▶ Exercise details
Each line from the one containing "VL W97→F with target R122 and A123." onward, through the end of the entries, is to be transcribed exactly; nothing else is to be included.

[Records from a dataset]
_ _ _

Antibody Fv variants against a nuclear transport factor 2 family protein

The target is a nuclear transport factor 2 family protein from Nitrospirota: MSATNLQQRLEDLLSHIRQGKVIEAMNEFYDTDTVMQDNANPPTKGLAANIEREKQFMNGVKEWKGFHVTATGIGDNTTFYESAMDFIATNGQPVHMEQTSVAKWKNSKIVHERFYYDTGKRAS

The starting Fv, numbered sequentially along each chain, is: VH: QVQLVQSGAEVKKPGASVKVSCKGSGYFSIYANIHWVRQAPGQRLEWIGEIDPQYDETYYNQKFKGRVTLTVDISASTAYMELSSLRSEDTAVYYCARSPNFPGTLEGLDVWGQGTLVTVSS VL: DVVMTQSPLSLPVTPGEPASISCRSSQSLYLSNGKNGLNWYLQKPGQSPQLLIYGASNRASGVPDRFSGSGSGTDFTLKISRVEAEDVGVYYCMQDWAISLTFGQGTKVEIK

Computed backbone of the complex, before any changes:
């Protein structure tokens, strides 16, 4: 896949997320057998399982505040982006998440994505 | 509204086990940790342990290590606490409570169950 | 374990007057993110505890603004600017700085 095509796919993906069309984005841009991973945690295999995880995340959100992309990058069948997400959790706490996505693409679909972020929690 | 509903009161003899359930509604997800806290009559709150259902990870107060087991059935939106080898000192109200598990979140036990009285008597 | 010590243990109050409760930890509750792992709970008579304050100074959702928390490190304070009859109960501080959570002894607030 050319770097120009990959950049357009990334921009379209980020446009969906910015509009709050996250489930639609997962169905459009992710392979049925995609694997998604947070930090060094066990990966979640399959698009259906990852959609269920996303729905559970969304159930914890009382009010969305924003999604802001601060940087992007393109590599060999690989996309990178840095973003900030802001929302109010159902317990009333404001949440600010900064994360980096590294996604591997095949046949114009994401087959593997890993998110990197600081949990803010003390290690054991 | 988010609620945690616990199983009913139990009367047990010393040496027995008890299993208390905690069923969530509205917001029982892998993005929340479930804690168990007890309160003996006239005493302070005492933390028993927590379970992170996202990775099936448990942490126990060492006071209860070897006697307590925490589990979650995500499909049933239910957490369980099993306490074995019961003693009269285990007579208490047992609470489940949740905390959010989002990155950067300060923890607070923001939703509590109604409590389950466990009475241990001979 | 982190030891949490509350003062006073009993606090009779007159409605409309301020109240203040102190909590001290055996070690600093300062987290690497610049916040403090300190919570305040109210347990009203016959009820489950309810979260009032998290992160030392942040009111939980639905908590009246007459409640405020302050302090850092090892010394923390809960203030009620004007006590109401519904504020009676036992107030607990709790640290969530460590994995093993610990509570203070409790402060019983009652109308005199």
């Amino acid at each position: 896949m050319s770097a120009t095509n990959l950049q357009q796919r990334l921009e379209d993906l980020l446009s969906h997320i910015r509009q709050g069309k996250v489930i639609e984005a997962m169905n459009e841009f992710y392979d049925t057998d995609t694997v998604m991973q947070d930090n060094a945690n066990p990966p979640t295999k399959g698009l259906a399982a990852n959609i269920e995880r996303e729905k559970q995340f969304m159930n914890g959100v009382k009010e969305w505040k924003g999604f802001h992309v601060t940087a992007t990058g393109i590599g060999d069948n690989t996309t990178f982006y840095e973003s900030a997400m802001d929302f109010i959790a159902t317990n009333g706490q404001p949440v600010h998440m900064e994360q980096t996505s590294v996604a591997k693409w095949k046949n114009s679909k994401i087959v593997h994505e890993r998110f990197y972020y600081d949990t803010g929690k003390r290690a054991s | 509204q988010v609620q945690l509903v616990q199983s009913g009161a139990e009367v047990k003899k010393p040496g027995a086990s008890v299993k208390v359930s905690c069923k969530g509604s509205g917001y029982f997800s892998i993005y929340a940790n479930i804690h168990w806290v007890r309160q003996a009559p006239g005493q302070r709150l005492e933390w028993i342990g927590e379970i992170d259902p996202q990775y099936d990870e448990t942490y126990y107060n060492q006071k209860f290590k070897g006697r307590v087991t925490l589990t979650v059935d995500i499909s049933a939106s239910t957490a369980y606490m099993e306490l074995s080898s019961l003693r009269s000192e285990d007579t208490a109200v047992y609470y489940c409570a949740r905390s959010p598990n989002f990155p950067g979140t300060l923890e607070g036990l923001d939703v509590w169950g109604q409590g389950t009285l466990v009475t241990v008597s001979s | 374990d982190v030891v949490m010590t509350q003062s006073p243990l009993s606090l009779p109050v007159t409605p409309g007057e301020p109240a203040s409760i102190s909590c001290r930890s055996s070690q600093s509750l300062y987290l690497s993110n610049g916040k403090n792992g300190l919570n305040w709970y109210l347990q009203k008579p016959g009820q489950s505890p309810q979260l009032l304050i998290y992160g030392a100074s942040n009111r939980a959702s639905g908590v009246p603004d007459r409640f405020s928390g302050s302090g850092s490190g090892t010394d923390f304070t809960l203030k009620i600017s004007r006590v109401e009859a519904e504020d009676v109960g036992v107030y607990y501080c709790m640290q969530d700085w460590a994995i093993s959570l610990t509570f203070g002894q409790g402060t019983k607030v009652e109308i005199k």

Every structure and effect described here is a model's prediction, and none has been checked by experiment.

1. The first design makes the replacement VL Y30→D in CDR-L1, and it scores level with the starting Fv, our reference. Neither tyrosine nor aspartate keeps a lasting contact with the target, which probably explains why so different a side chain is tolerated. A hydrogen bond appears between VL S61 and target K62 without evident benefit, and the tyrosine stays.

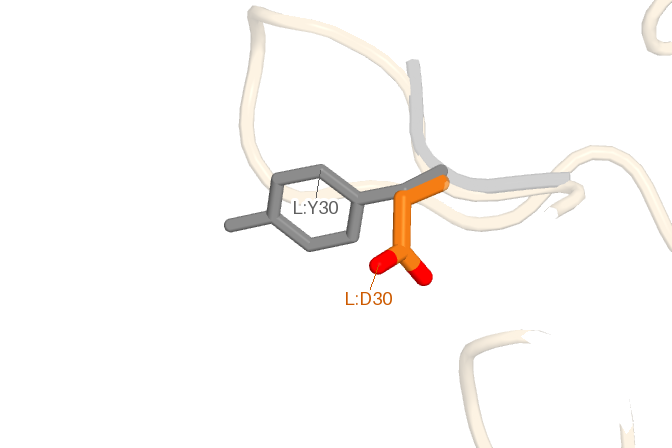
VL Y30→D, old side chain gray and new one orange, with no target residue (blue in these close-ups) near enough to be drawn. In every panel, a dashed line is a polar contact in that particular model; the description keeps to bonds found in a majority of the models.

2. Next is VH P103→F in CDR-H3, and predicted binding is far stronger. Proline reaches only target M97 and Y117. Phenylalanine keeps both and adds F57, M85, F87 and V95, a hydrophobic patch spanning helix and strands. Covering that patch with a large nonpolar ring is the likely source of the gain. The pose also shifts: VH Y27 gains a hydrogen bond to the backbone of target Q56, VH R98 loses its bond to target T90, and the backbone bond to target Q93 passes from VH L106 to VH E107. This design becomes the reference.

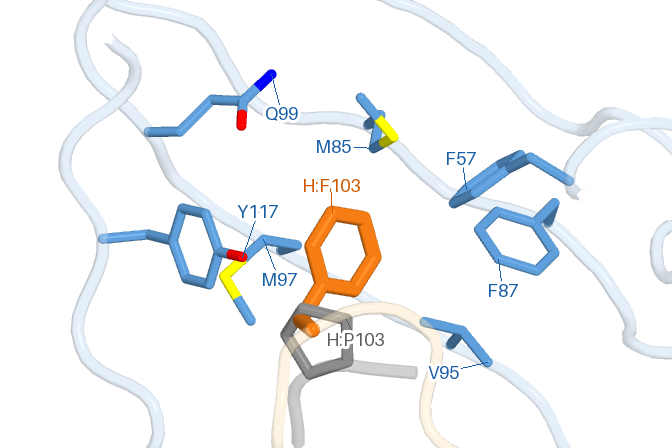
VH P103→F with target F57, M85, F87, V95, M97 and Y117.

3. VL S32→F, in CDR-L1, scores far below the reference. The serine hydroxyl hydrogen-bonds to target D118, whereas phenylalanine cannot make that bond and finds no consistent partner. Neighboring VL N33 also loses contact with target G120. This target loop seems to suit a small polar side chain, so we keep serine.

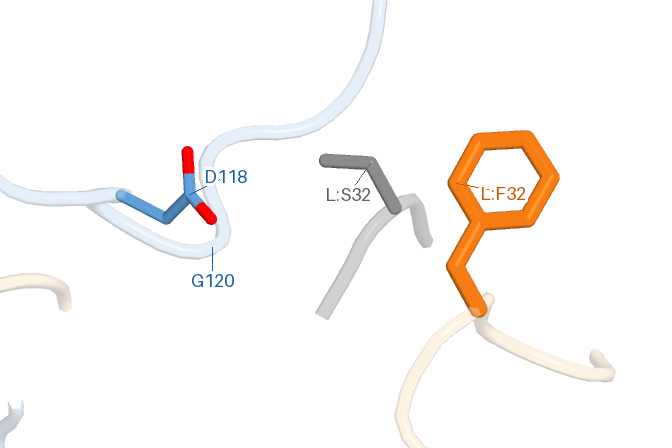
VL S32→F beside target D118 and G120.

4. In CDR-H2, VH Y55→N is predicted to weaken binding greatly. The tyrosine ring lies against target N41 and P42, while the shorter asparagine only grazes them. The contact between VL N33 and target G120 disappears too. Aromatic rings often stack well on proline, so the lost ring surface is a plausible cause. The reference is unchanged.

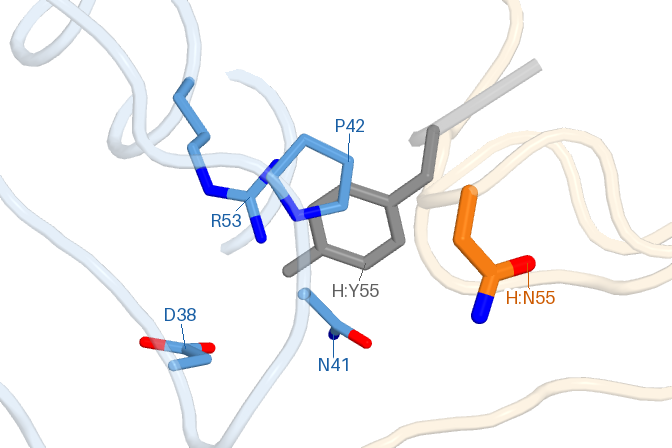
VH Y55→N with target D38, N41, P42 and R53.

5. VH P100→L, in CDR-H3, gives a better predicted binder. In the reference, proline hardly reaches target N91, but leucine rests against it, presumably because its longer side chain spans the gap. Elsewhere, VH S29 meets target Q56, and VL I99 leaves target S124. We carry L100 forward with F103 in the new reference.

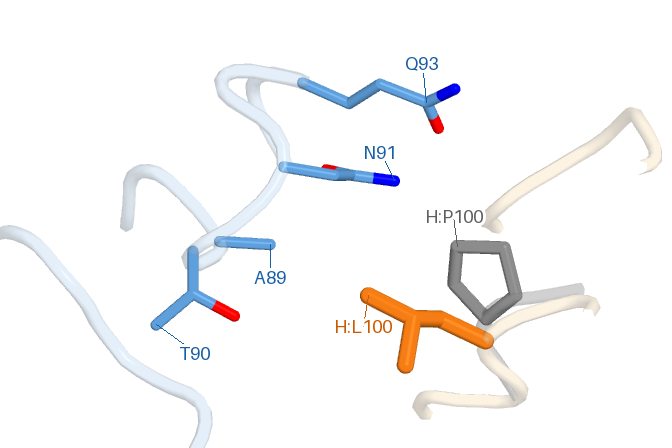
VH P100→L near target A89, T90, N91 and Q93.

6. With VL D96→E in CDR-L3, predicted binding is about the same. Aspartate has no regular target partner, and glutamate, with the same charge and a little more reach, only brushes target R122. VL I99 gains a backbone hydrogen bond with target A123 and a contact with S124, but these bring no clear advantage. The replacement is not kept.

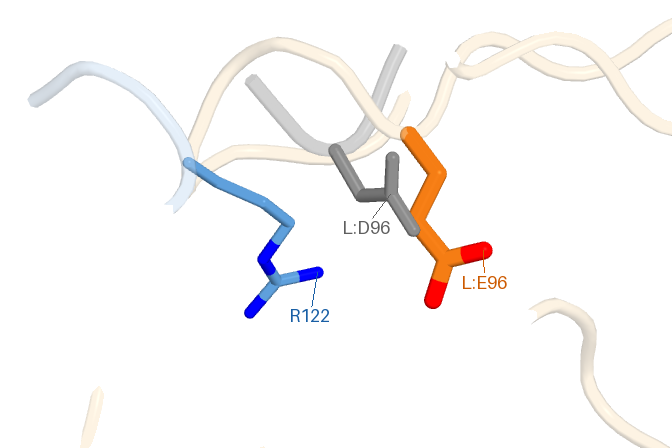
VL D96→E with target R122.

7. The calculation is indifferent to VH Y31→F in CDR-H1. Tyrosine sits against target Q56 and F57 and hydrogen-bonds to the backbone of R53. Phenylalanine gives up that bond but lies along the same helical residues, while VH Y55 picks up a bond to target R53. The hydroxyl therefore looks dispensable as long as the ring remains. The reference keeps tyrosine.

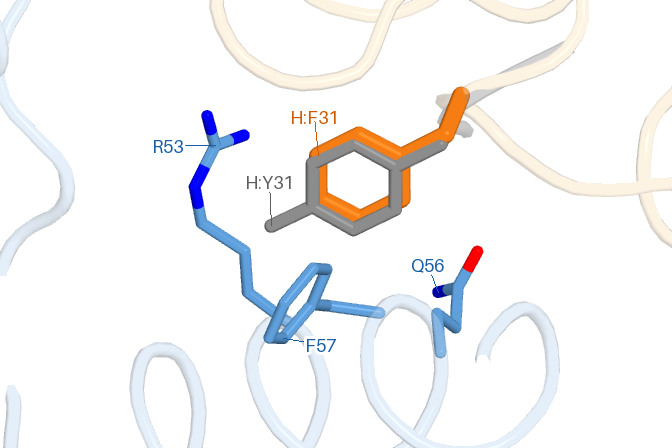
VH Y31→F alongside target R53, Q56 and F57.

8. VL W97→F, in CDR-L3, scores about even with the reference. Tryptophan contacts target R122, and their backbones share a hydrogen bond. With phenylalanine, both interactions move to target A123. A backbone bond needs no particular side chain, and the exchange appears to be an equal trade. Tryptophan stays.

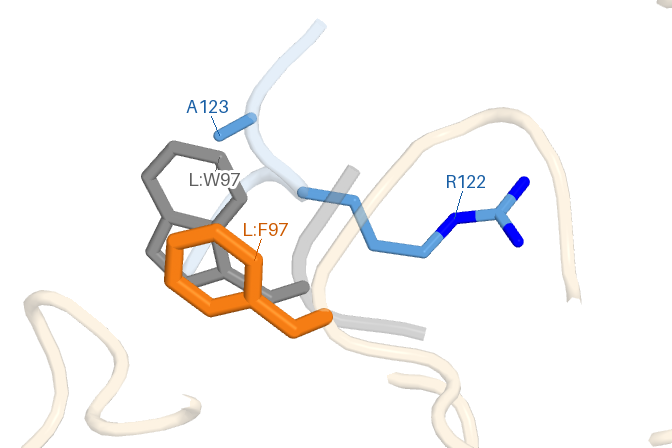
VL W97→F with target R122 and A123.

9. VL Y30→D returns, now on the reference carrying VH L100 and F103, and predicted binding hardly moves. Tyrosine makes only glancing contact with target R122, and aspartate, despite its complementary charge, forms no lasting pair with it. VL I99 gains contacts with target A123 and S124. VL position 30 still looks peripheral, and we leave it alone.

_ _ _

▶ Finished task
VL W97→F with target R122 and A123.

9. VL Y30→D returns, now on the reference carrying VH L100 and F103, and predicted binding hardly moves. Tyrosine makes only glancing contact with target R122, and aspartate, despite its complementary charge, forms no lasting pair with it. VL I99 gains contacts with target A123 and S124. VL position 30 still looks peripheral, and we leave it alone.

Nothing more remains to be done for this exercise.